Investors' confidence in Russian assets was knocked this summer by falling oil prices, wrangles over BP's Russian venture TNK-BP, a government attack on coalminer Mechel, the military conflict with Georgia and the subsequent souring of relations with the West. An intensifying crisis in U.S. financial markets further compounded investors' fears.
A government rescue package potentially worth 130 billion dollars and a better tone on global markets helped Russia's stocks indexes rebound well over 20 percent Friday.
"Russian assets are some of the most undervalued in the world. ... Rational investors should invest, and the government can also act as a rational investor who is buying trustworthy stocks at these low levels with its own money."

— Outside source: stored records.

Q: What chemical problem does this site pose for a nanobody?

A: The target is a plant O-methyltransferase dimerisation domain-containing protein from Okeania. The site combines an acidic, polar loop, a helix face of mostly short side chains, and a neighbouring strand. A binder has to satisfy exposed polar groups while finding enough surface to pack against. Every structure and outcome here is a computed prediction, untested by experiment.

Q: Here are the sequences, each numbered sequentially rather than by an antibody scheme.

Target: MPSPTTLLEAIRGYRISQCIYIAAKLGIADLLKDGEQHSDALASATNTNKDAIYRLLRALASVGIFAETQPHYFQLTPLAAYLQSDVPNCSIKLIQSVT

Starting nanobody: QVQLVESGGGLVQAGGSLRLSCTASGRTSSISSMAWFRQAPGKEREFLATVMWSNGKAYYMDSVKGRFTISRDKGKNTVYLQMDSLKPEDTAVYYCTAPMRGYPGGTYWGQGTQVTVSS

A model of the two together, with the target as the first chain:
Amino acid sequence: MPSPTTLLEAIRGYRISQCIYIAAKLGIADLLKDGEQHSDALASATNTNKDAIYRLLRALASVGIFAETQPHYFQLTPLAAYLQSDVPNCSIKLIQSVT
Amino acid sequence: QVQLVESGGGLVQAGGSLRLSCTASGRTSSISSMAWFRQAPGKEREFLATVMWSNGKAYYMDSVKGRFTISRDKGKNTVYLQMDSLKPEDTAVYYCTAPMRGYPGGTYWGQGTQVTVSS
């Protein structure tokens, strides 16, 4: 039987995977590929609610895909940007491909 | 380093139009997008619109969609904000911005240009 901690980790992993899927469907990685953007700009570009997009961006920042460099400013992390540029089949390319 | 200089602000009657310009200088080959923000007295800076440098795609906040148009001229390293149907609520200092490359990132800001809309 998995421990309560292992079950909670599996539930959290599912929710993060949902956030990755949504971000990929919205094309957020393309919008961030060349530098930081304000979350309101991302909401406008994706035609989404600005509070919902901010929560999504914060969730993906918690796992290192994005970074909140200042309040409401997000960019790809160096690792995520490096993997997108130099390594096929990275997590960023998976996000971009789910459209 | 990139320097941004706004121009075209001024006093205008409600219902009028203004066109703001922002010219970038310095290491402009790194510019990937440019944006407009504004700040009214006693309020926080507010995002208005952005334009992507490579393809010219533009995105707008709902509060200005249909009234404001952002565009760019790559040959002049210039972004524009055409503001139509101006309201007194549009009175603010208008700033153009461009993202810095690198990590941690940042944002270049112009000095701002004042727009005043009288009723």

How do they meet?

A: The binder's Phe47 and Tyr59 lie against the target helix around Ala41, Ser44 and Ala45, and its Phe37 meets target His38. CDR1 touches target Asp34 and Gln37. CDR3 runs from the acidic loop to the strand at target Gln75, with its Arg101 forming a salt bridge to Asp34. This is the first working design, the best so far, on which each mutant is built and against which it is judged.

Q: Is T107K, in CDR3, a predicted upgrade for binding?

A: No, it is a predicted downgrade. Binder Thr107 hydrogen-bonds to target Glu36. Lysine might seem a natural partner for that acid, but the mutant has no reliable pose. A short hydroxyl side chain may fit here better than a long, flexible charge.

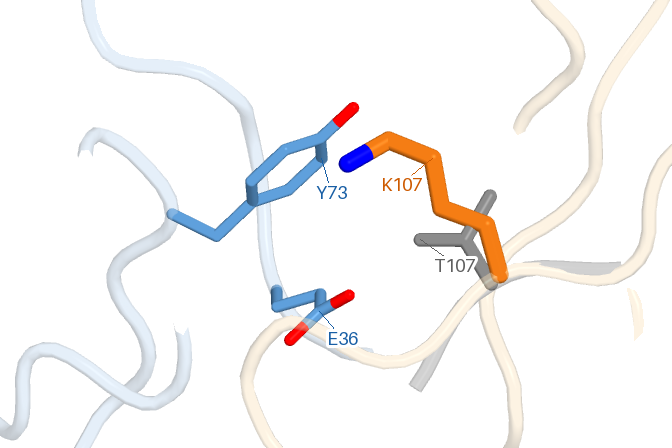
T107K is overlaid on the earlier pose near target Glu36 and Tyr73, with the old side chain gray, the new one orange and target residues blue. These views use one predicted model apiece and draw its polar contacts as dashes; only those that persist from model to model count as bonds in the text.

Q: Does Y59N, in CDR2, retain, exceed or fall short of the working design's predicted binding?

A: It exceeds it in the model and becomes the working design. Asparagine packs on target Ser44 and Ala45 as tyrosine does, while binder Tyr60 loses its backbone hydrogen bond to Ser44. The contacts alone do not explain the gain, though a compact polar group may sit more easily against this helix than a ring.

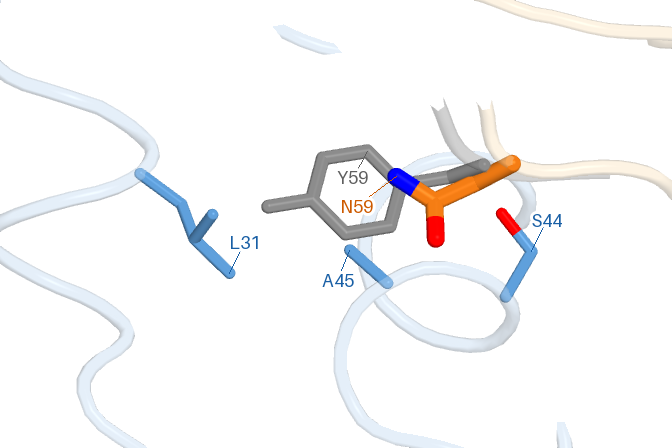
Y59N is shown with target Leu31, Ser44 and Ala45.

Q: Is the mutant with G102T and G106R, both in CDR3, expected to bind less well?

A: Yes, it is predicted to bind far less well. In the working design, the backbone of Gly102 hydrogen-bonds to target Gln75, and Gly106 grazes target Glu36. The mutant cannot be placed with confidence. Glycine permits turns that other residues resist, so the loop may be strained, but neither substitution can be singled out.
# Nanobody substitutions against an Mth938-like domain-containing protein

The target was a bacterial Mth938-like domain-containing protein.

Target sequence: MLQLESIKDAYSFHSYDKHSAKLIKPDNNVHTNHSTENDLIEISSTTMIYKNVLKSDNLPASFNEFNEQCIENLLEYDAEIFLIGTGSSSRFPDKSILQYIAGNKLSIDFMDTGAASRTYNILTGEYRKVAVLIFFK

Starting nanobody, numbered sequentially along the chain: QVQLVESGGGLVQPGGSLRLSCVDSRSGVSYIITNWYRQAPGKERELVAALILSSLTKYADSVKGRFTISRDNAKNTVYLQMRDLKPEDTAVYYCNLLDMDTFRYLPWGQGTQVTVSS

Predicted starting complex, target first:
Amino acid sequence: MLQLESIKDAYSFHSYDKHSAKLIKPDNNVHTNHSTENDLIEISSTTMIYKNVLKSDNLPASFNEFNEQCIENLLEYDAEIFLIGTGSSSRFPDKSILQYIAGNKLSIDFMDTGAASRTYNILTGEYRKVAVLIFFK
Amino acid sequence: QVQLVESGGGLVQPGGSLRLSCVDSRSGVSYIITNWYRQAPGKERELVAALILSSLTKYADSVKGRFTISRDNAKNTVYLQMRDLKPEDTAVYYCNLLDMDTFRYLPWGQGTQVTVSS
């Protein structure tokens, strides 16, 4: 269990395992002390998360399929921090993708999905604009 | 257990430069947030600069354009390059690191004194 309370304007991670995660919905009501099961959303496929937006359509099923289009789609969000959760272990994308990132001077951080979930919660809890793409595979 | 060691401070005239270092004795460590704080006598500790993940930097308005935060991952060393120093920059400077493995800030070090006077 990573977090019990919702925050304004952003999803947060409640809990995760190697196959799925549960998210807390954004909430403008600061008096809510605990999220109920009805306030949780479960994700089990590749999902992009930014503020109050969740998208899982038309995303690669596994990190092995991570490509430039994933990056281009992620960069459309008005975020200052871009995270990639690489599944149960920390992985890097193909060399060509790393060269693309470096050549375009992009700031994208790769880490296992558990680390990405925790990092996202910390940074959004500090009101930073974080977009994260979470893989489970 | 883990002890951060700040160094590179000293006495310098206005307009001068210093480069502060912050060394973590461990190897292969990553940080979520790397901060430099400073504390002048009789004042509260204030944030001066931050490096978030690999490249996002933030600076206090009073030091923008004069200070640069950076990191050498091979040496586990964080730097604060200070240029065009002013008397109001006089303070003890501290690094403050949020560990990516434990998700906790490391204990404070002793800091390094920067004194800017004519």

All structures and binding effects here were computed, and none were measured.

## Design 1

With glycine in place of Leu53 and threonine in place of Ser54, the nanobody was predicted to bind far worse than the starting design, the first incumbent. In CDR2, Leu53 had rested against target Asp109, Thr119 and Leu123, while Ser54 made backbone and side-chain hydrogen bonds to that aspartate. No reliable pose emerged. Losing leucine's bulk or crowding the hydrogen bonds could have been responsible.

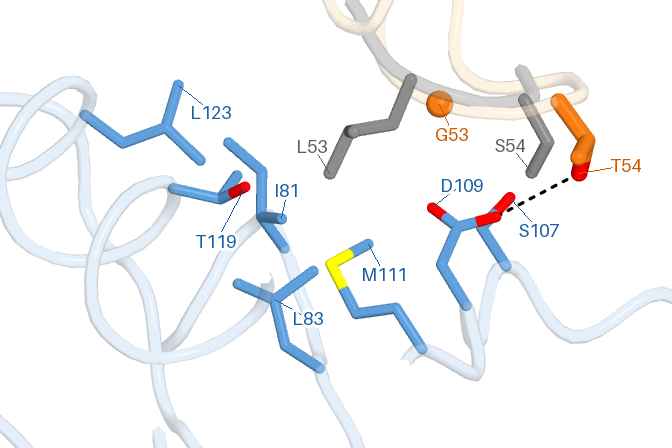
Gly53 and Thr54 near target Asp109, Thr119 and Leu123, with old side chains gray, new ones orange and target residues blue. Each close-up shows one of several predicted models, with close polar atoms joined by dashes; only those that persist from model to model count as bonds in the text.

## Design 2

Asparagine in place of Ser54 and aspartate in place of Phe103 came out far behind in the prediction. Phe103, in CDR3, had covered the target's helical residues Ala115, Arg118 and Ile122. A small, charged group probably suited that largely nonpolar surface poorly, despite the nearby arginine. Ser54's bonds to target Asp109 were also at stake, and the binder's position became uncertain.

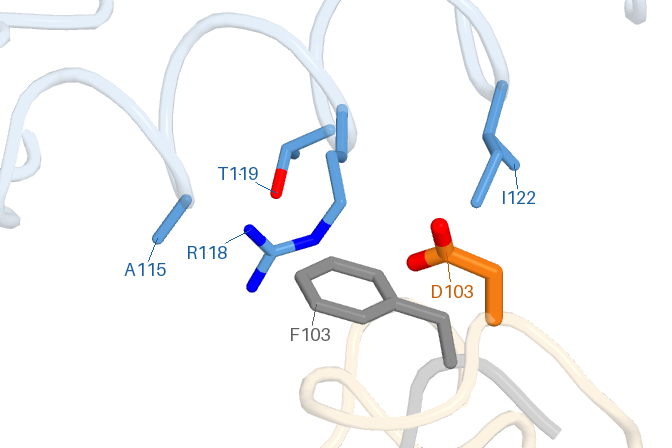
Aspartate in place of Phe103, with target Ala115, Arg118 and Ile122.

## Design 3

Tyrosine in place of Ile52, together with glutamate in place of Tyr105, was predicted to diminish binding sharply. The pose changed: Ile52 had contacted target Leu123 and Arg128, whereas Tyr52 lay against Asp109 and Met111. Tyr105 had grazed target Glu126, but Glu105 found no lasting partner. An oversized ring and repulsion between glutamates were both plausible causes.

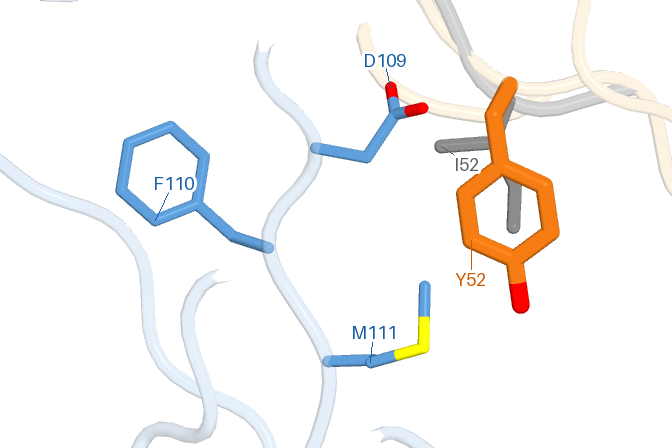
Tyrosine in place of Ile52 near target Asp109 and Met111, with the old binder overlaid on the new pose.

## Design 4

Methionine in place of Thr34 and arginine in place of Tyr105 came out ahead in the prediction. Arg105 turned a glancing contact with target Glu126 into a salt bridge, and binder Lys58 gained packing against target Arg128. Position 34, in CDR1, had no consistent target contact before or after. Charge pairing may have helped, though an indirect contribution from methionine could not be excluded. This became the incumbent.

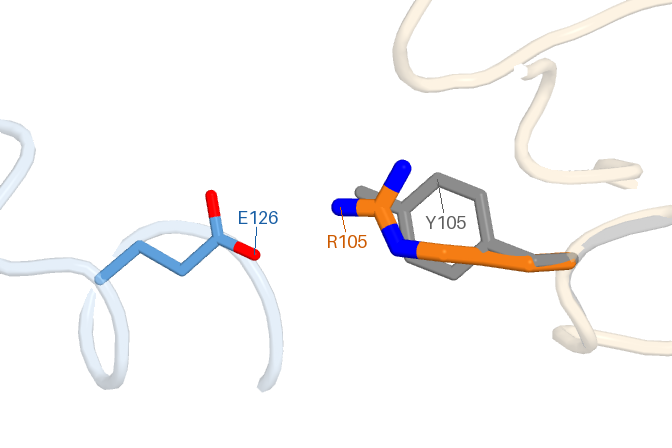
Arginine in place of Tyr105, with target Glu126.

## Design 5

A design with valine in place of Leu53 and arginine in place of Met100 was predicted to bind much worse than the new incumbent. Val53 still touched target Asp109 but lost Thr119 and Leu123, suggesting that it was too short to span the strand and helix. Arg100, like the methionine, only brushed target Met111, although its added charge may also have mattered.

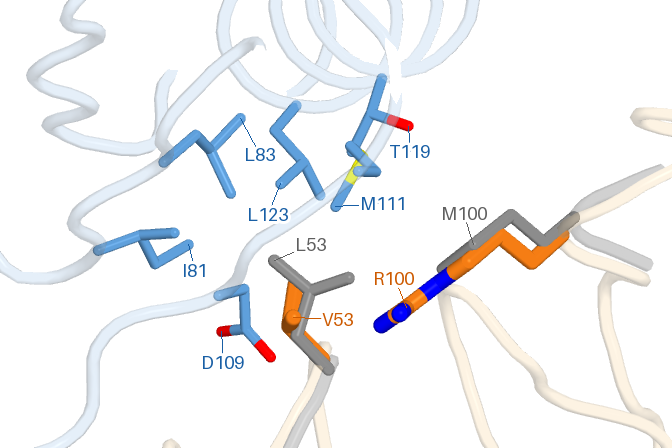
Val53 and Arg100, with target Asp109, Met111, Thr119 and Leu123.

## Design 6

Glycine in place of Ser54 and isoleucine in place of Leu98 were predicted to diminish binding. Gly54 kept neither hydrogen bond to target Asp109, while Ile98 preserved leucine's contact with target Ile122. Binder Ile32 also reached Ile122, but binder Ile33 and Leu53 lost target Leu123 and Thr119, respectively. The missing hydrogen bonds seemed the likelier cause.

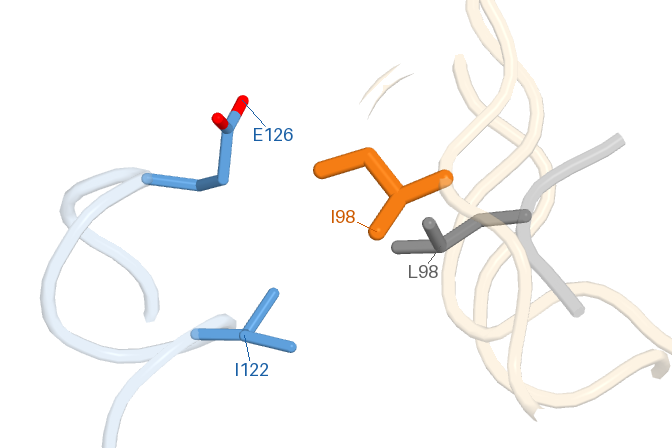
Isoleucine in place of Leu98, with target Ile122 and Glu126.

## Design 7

But Ulyukayev also admitted that the market-saving measures have put the Central Bank's 2008 inflation target of about 11 percent out of reach -- a fact that could cost him a crate of alcohol on a lost bet.
Inflation for the year to date has already reached 10 percent.
"With 10 percent accumulated already, the forecast of 11 percent will be extremely hard to realize," he said, agreeing with Central Bank Chairman Sergei Ignatyev, that inflation could reach 12 percent for the year.
Speaking on the same radio station in August, Ulyukayev said that he had made the wager to a member of the government that this year's inflation would not be higher than 2007's 11.9 percent.